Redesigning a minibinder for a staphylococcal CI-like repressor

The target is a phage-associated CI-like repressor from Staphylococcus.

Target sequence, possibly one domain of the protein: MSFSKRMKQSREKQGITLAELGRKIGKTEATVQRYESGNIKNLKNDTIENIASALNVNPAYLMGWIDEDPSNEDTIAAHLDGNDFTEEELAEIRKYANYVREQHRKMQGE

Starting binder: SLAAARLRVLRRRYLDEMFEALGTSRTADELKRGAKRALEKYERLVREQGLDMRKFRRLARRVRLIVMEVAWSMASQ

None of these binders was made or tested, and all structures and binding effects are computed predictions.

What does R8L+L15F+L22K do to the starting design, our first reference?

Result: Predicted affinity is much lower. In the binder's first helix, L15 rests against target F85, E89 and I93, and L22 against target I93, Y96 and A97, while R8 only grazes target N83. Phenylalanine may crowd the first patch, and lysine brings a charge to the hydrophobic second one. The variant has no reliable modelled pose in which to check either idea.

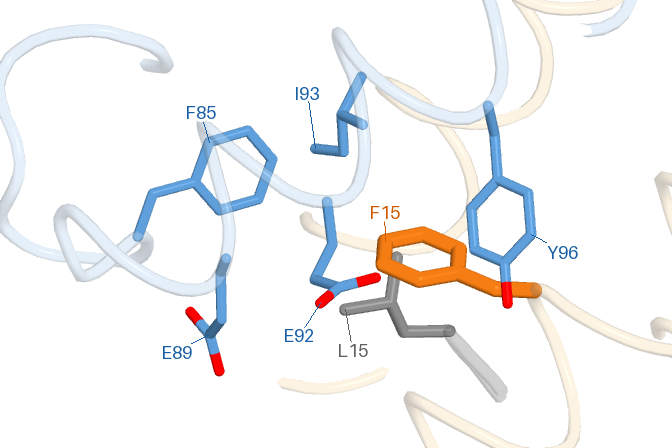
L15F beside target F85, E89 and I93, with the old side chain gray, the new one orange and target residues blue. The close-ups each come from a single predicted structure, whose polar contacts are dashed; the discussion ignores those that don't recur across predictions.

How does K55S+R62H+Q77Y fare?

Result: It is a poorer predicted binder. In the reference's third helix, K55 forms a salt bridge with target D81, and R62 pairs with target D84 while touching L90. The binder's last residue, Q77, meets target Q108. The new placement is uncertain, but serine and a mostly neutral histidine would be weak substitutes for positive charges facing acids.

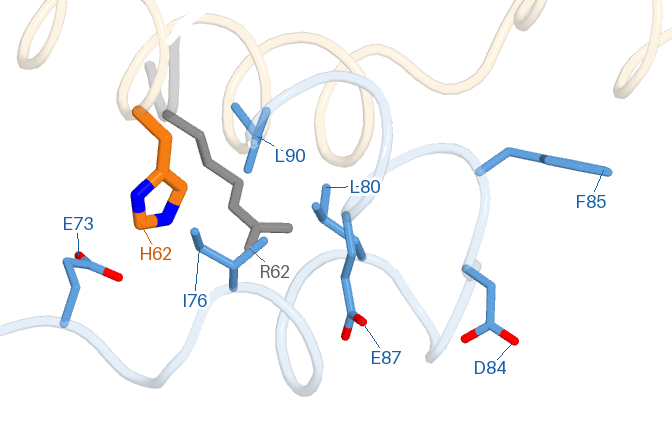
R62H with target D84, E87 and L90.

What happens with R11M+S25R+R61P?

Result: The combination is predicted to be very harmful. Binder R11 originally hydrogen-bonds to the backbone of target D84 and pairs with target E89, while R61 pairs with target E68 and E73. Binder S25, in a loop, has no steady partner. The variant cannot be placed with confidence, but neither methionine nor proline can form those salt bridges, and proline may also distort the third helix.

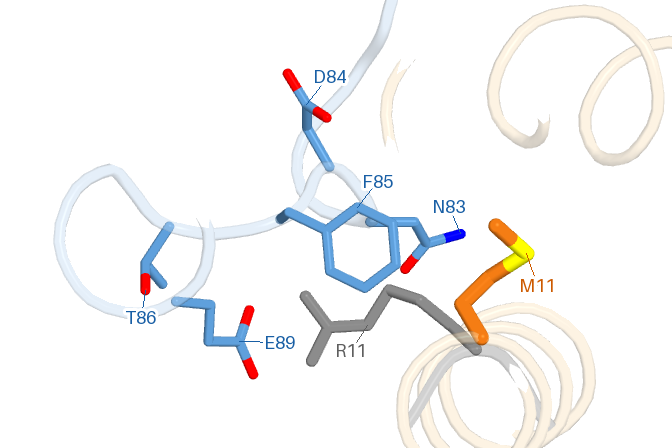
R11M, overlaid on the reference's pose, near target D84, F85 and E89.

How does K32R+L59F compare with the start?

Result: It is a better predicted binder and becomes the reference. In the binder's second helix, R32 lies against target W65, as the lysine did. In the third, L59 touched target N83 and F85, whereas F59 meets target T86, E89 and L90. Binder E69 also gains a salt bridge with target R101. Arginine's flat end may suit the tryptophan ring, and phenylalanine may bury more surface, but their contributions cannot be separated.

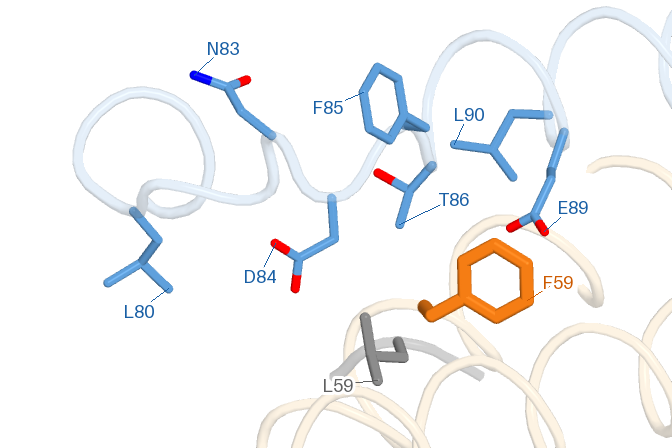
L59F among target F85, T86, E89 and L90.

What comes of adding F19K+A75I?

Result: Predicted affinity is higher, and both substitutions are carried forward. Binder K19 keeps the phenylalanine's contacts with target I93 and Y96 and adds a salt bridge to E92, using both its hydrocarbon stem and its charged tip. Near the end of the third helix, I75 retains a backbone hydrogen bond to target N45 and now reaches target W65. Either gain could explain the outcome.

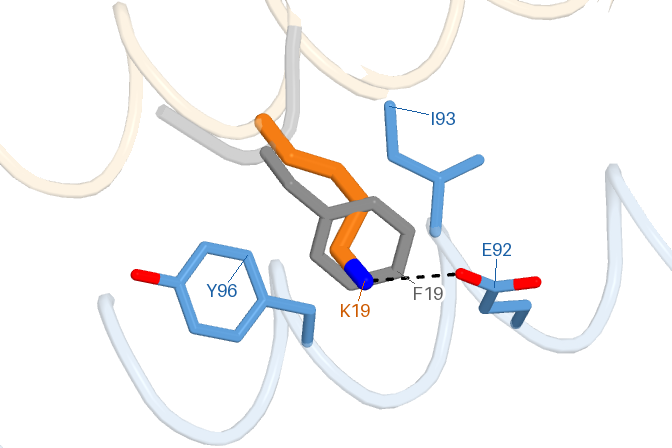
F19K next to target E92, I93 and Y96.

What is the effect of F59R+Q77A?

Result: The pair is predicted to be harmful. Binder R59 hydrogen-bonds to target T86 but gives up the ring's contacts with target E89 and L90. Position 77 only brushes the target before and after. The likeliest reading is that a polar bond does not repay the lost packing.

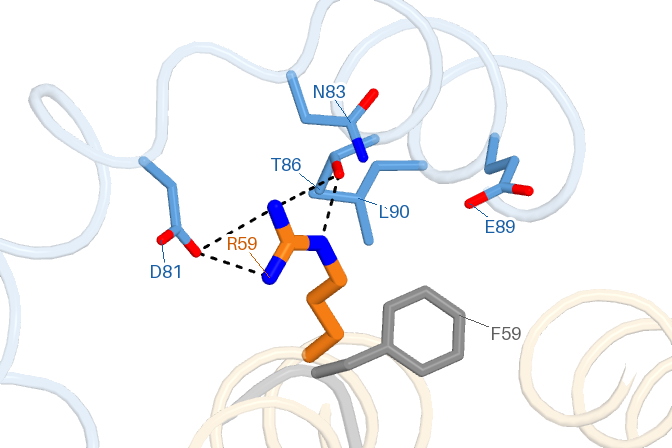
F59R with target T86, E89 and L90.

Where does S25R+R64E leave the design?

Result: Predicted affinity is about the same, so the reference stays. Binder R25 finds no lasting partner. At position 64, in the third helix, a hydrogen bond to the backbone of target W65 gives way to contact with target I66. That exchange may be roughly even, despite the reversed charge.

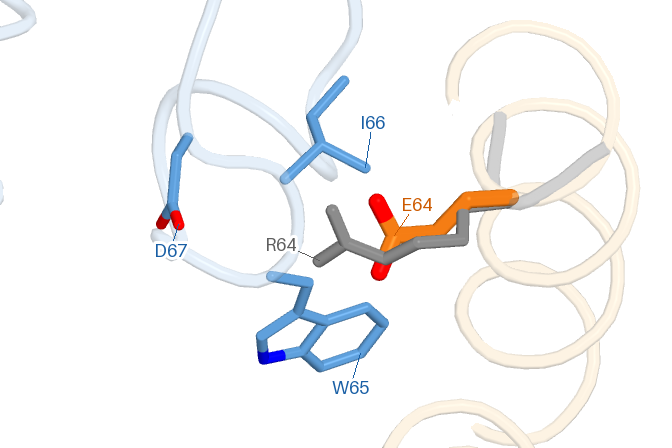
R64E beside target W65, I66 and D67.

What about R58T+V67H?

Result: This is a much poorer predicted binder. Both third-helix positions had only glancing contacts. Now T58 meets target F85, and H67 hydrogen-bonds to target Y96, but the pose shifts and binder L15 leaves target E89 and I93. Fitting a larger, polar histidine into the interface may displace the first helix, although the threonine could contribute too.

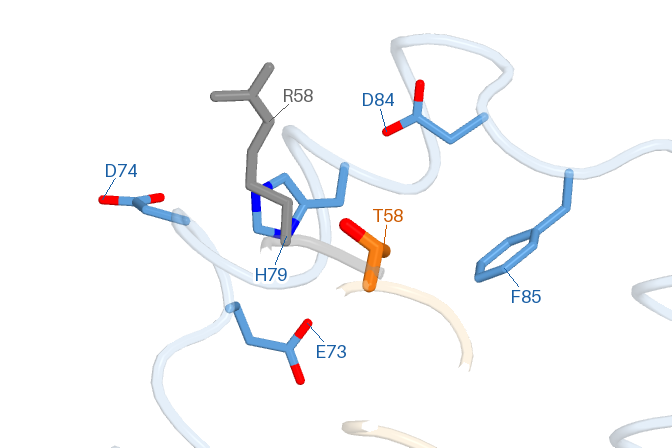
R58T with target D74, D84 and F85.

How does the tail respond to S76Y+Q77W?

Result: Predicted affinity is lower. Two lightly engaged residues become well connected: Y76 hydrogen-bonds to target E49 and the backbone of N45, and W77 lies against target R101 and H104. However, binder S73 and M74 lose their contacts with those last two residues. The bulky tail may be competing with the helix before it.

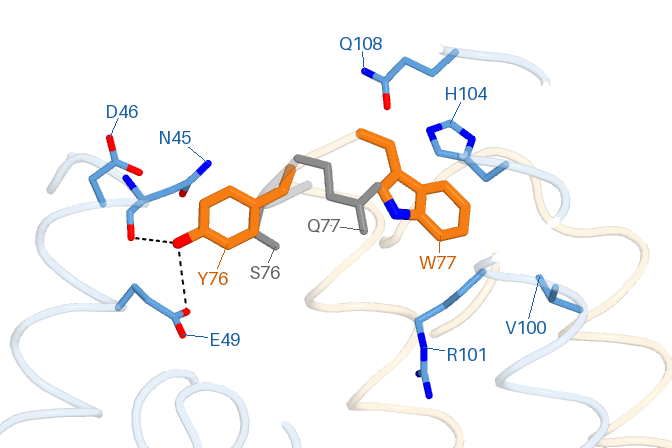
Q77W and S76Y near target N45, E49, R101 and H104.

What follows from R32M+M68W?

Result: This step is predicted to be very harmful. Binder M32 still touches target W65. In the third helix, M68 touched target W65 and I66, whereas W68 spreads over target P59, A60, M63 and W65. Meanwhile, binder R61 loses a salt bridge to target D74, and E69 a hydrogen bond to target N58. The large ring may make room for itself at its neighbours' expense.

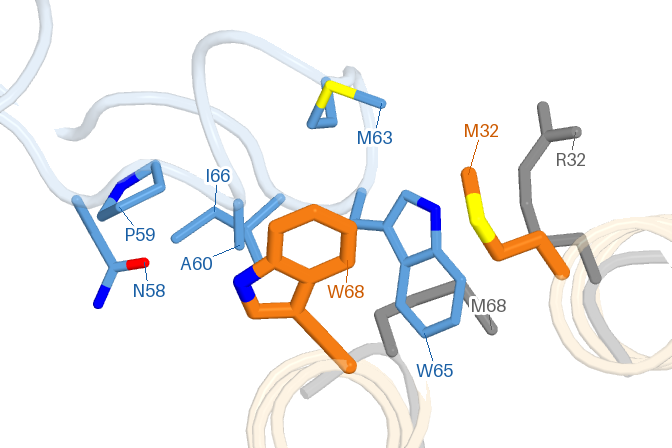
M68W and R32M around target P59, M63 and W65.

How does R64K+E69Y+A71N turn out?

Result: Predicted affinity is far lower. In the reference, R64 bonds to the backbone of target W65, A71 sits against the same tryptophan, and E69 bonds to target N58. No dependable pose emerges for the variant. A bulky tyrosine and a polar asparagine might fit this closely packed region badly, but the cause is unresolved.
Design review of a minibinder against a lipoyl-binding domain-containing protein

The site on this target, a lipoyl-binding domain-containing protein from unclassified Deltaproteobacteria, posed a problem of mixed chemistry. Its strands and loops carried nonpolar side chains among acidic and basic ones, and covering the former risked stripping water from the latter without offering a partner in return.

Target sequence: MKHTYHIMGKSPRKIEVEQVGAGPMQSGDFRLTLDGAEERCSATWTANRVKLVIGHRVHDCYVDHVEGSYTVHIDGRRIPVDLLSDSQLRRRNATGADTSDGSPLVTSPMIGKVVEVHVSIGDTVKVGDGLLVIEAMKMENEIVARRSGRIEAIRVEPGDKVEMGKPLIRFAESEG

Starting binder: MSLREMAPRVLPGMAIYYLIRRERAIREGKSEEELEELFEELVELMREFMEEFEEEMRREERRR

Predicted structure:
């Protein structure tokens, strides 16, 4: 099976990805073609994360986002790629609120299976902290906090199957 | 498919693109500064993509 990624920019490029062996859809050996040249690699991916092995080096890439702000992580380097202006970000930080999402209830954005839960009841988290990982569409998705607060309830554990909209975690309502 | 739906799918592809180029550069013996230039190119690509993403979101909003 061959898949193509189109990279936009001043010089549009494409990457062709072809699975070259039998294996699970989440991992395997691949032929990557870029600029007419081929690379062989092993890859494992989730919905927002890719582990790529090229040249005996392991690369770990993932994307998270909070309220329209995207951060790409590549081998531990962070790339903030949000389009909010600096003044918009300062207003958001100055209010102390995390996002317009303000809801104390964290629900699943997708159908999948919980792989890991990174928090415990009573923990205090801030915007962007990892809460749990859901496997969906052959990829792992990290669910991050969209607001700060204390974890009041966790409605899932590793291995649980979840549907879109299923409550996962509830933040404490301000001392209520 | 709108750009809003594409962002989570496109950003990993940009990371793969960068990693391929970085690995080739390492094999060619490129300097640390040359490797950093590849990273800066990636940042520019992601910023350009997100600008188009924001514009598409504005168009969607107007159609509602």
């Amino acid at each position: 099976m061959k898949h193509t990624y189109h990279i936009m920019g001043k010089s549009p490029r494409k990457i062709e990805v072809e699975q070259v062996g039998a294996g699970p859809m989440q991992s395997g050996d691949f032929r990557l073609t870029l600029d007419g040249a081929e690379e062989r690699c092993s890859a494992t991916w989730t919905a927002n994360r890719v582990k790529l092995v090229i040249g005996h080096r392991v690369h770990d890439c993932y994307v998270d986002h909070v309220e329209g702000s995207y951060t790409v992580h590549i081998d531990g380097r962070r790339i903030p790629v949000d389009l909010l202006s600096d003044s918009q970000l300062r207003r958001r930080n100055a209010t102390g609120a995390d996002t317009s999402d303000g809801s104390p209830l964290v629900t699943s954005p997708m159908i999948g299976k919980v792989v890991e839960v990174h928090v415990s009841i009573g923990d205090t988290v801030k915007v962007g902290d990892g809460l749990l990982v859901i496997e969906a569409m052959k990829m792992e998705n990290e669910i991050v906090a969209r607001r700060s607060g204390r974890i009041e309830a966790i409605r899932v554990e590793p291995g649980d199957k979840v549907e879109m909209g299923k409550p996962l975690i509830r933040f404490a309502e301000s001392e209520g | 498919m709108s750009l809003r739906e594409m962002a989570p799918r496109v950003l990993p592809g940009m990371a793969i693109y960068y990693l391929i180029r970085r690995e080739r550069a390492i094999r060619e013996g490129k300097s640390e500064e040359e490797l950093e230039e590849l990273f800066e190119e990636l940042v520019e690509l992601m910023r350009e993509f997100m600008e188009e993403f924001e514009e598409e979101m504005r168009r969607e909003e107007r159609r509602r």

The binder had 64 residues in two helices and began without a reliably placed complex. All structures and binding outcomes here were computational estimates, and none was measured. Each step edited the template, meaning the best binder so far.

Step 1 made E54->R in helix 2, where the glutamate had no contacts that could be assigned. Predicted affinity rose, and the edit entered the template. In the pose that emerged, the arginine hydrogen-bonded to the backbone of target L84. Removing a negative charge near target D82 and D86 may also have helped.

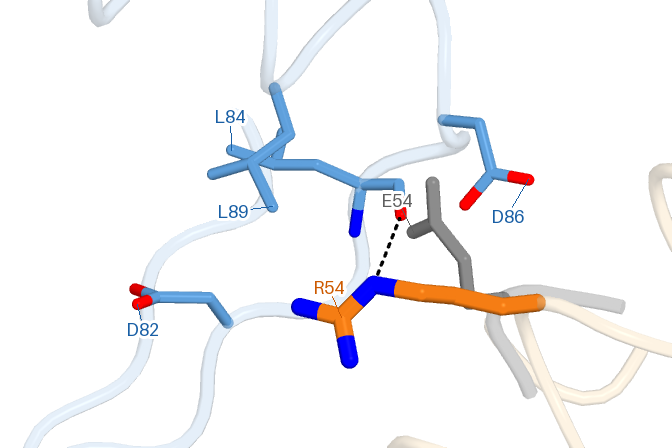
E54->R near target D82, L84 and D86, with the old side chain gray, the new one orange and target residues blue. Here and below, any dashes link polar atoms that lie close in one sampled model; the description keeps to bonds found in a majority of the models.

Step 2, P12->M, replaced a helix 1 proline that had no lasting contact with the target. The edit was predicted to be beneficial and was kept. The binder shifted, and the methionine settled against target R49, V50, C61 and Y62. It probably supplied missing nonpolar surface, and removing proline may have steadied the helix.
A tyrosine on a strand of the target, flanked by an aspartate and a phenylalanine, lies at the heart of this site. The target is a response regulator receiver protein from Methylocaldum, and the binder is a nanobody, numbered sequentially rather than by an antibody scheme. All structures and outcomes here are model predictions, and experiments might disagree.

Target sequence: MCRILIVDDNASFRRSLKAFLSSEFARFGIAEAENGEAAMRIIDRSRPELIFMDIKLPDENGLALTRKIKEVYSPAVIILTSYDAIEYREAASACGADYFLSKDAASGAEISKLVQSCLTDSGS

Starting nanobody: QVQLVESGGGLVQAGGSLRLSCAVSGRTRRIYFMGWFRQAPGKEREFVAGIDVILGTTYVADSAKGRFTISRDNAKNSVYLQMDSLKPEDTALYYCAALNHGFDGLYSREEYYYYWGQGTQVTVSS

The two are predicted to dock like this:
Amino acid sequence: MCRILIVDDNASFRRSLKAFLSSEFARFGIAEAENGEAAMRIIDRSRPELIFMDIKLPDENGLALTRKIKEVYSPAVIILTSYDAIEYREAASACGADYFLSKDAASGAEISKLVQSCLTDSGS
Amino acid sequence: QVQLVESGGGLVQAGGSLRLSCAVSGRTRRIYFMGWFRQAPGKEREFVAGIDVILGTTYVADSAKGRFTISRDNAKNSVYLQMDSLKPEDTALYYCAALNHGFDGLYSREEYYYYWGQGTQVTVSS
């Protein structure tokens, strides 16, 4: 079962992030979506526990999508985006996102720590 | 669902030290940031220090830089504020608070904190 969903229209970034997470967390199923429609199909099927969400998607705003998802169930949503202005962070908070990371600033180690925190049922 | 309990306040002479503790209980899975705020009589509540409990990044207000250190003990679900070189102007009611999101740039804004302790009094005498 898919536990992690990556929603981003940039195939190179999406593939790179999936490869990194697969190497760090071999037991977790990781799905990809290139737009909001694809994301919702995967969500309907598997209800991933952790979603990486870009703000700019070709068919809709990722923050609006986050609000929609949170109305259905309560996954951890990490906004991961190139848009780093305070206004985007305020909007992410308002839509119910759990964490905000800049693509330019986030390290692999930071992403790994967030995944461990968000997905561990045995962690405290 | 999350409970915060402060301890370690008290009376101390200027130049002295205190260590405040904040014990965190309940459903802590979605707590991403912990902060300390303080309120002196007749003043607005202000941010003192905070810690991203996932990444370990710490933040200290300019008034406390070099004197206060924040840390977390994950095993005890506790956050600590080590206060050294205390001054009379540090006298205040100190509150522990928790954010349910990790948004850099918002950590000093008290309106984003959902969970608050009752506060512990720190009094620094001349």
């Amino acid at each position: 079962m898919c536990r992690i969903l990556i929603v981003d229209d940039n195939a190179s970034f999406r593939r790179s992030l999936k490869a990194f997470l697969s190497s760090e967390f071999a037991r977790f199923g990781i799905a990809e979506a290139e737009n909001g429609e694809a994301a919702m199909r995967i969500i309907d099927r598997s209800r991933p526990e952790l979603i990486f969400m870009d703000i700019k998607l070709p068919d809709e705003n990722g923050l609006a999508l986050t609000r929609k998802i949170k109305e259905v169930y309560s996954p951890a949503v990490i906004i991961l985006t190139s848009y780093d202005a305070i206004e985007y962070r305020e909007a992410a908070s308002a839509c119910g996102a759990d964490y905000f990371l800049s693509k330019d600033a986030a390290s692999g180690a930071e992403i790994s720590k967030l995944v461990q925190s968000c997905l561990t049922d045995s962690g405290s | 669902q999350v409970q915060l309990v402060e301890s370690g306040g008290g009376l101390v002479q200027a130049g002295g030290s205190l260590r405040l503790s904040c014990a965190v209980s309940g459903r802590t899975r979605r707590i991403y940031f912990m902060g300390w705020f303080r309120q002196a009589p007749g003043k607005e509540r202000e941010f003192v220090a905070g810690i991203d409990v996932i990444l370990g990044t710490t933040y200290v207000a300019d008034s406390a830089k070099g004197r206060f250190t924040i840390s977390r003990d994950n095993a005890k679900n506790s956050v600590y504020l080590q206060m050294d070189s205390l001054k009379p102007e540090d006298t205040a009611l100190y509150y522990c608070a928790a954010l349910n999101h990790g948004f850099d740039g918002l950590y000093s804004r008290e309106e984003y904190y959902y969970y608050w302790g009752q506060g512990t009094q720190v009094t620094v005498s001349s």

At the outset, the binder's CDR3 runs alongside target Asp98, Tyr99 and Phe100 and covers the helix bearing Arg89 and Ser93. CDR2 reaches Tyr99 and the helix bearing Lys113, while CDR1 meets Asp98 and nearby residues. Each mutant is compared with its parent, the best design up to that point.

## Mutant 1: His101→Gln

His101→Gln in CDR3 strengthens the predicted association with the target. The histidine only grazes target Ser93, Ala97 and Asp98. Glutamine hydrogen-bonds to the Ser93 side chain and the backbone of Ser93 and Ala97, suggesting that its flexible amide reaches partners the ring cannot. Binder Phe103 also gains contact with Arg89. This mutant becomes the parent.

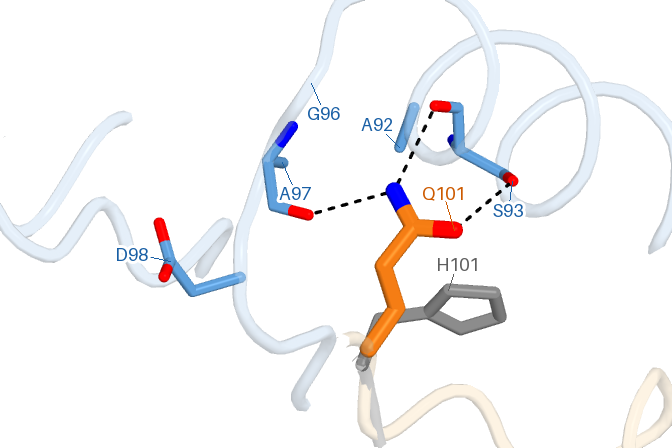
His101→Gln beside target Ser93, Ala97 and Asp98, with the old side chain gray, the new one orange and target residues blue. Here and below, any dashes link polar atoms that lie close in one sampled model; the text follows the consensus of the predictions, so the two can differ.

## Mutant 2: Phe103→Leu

+===+

AIM OF THE EXERCISE
From the first line of the records above down to the line containing "Result: Predicted affinity is much", repeat each line exactly as written. Include both of those lines and add nothing.

EXPECTED ANSWER
Redesigning a minibinder for a staphylococcal CI-like repressor

The target is a phage-associated CI-like repressor from Staphylococcus.

Target sequence, possibly one domain of the protein: MSFSKRMKQSREKQGITLAELGRKIGKTEATVQRYESGNIKNLKNDTIENIASALNVNPAYLMGWIDEDPSNEDTIAAHLDGNDFTEEELAEIRKYANYVREQHRKMQGE

Starting binder: SLAAARLRVLRRRYLDEMFEALGTSRTADELKRGAKRALEKYERLVREQGLDMRKFRRLARRVRLIVMEVAWSMASQ

None of these binders was made or tested, and all structures and binding effects are computed predictions.

What does R8L+L15F+L22K do to the starting design, our first reference?

Result: Predicted affinity is much lower. In the binder's first helix, L15 rests against target F85, E89 and I93, and L22 against target I93, Y96 and A97, while R8 only grazes target N83. Phenylalanine may crowd the first patch, and lysine brings a charge to the hydrophobic second one. The variant has no reliable modelled pose in which to check either idea.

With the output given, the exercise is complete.